Вот они клеят модель, задумался я, и это скучно. Лучше б мы ничего не делали, но вместе. Вместе - это без Андрея Соколова. Мы бы валялись в траве. И я построил над мечтой второй этаж, высокий и опасный. В нем мы все так же лежим в траве, вымачиваем ноги, а плавки ее несколько сползли, как недавно шорты на нашей террасе.
Незнакомые ощущения захватывали все мое тельце. Сперва странным образом зачесалось сердце, и я без толку поскреб грудь, зуд тем самым не успокоив. Затем щекотка сменилась невесомостью и опустилась ниже. Мне почудилось, что живот мой пуст, и связано это было с внезапным чувством большой свободы. В воде плескалась мелкая рыба. Где-то близко трещал сверчок. Все вокруг меня было живым. Все, все двигалось и гудело. Я засмеялся, хотя смеяться в одиночестве странно. Но чем страннее я казался сам себе, тем сильнее хохотал. Ногам было прохладно, животу легко, и сердце кололо от радости. Я встал над собой, глядя на себя, хохочущего, с сомкнутыми глазами и разинутым, как от зевоты, ртом. Я лежал и стоял и стал, как мне показалось, всем - и той рыбой, и тем сверчком, и стрекозой, всеми, с кем я сегодня повстречался, и не по очереди, а одновременно. Всеми, кроме Нечушкина П. А., он в живую эту мысль не умещался. Так, изнемогая от счастья, от точного ощущения принадлежности к жизни, я сдался и уснул, и ничего плохого со мной не приключилось. Не было и расплаты.

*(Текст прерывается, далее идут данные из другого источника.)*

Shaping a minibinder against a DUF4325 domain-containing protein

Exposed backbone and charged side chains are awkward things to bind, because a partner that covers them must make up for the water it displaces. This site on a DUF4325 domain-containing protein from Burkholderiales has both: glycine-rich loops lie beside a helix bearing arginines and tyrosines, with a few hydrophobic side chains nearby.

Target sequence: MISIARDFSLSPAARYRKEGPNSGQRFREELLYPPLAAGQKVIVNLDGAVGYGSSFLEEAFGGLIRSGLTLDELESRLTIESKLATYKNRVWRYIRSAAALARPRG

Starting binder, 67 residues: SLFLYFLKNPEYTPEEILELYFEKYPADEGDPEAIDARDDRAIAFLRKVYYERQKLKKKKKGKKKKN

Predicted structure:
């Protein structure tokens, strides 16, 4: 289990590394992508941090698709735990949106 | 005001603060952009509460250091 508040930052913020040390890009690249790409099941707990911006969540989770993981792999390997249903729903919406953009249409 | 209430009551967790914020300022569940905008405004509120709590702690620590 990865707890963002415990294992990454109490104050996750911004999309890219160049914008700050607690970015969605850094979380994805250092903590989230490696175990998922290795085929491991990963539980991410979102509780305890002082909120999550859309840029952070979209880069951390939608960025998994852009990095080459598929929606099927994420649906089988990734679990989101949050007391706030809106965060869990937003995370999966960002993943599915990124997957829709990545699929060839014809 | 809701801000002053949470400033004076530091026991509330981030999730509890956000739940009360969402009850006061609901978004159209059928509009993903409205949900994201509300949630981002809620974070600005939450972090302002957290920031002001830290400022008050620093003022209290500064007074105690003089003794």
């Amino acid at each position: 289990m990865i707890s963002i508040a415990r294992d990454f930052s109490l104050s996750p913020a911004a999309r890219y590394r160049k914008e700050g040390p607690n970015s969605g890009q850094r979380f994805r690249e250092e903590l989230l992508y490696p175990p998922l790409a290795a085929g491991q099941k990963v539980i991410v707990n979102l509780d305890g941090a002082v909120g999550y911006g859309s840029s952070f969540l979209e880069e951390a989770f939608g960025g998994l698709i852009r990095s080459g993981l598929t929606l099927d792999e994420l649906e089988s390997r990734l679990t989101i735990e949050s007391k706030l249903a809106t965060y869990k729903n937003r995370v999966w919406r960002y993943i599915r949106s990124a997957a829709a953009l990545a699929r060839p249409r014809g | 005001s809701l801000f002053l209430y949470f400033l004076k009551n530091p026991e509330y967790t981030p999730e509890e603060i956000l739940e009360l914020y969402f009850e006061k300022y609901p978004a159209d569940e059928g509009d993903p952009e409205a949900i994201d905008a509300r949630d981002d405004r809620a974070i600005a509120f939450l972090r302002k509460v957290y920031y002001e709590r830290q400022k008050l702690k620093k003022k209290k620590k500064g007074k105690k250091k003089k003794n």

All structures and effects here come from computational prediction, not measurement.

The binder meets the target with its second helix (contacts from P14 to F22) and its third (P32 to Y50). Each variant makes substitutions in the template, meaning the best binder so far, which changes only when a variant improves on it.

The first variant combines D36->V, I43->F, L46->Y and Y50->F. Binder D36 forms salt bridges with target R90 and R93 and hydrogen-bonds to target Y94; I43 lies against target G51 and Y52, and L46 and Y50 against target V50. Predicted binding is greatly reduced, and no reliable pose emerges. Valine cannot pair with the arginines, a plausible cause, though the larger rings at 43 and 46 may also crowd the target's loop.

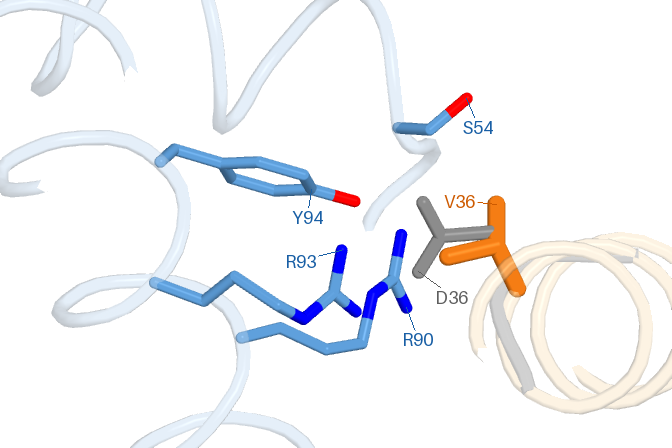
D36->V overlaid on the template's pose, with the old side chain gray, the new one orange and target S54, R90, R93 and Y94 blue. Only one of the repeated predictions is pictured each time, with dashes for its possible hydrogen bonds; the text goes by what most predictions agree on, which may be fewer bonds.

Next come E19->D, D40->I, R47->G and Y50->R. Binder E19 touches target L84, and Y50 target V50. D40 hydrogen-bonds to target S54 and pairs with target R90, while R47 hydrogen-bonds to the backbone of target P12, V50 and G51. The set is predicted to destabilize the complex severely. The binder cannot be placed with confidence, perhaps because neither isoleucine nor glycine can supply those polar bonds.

Провал был неглубоким и недолгим. Это я понял, когда смотрел на циферблат в своей спальне. Если маятник - сердце часового механизма, то мое несется в два, в три раза быстрей. Моя грудная клетка похожа на мех аккордеона в разгар припева. Язык болтается, как у собаки, высунувшей в окно машины морду. Еще никто и никогда не добегал от плотины до нашей дачи так быстро.
Заслышав глухие шаги взрослых и скрежет порога, я запрыгиваю в деревенскую высокую кровать, выдавливая из пружин стон, и утыкаюсь носом в стену. Доверчивая мама трогает мою мокрую от бега шею и шепчет отцу: "Во сне вспотел". Я потягиваюсь, удивленно осматриваюсь и рассеянно смотрю поверх отца, застывшего в проеме. Смотрю на переплетенные провода, намотанные на белый керамический изолятор, и мне кажется, что мне все же удалось всех обмануть.